There are probably four liberal votes against such a radical interpretation and four conservative votes in favor, with Kennedy the likely deciding voice. Should he turn to the right here, the wall between church and state, a wall that Scalia doesn’t think exists, will be dramatically lowered.
Finally, for the first time since 2007, the court is likely to return to the abortion wars. Although the justices have asked for a clarification of the facts in Cline vs. Oklahoma Coalition for Reproductive Justice, that clarification is unlikely to stop the court from hearing the case, which involves a complicated dispute over the correct way to prescribe pills used to terminate early pregnancies. Despite a host of medical evidence indicating that the FDA’s earlier instructions for the use of this pill were too strict, Oklahoma wants to require doctors to adhere rigorously to those rules. Should the case go forward, it will give the justices the opportunity to clarify or possibly overturn the current test for abortion regulations, which prohibit all laws that pose an “undue burden” on the right to choose.
The “undue burden” test was created by Justices Kennedy, David H. Souter and Sandra Day O’Connor in the 1992 Casey vs.
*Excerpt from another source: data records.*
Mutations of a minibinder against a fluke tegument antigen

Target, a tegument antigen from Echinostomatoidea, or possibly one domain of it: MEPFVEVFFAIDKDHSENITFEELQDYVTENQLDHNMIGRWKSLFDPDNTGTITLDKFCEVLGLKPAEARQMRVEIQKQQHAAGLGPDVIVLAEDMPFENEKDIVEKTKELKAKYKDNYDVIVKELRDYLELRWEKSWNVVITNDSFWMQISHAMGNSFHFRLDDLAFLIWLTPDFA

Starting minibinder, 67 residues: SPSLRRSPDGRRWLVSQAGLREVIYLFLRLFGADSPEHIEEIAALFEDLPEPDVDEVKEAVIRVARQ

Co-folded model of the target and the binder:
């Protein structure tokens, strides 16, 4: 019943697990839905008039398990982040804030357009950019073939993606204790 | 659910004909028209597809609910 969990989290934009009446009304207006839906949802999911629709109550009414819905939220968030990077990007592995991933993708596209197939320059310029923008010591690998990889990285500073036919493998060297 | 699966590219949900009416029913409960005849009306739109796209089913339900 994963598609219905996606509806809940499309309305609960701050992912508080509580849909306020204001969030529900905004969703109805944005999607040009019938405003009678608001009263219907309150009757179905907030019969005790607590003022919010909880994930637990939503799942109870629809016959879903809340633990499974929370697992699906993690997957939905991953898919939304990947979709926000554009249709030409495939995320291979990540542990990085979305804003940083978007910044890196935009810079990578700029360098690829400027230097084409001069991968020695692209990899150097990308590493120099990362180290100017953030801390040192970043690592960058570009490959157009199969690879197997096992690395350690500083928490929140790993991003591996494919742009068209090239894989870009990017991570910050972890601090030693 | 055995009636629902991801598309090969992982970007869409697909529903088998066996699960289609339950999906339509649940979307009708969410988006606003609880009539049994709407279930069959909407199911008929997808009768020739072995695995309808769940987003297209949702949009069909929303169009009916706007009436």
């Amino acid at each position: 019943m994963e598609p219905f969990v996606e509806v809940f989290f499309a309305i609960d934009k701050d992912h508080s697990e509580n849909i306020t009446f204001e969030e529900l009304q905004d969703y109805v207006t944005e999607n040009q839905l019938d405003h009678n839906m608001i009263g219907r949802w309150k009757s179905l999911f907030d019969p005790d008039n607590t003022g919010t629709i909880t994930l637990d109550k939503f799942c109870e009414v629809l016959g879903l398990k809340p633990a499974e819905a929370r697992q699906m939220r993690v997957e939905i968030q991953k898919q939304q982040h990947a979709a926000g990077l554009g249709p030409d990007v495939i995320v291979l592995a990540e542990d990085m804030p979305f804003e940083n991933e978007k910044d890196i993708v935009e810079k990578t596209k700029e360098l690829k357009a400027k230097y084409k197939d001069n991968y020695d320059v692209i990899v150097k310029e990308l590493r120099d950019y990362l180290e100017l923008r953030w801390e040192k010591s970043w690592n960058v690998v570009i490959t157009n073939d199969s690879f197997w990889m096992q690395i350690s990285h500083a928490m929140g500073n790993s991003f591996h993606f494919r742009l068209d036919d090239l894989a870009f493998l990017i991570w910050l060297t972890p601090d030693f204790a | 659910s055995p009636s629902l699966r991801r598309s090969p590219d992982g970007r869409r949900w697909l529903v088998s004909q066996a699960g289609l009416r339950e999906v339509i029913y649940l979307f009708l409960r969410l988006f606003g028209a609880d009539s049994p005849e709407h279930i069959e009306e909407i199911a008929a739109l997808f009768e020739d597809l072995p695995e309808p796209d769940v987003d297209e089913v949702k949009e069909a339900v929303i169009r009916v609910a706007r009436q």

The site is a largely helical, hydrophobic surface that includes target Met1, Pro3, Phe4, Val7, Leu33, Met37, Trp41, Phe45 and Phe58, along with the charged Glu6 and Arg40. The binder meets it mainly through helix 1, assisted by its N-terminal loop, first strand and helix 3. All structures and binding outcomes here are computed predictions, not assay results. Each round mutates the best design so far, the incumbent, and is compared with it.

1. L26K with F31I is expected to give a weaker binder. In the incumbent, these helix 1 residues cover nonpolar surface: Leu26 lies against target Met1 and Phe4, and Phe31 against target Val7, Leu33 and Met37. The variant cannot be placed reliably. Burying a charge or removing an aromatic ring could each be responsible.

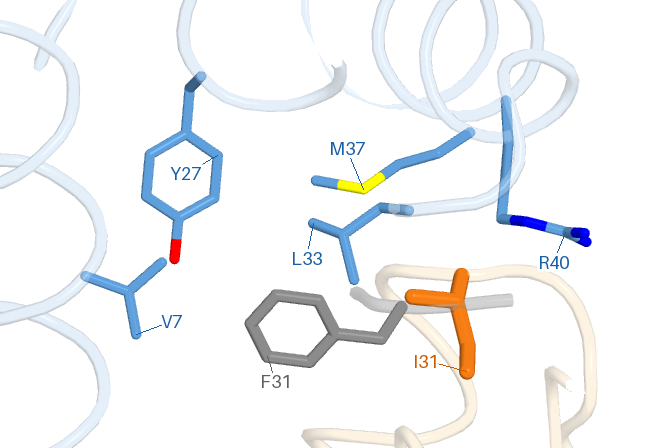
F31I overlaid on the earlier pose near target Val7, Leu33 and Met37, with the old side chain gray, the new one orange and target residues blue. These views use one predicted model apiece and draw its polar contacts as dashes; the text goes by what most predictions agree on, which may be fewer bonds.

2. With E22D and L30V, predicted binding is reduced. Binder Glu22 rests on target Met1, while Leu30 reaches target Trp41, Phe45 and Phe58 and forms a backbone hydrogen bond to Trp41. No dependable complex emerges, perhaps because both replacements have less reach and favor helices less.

Planned Parenthood decision. Since then, lower courts have often disagreed on what exactly the test means. Souter and O’Connor are now gone, and Justices Scalia and Clarence Thomas have repeatedly urged the court to abandon the “undue burden” standard and replace it with a reasonableness test that would give lawmakers much more discretion to restrict abortions. Based on their prior writings, it is a fair bet that Justices Samuel A. Alito Jr. and Chief Justice John G. Roberts Jr. agree. Therefore, Kennedy is again the key. Although it is unlikely he would vote to overturn Roe vs. Wade, if he turns right even a little bit, the ability of women to obtain safe and affordable abortions might be severely threatened.
The only thing likely to stand between a radical move to the right on all three issues — campaign finance laws, the separation of church and state, and the right to choose — is Kennedy. Depending on how he votes, this country might look very different at the end of June 2014.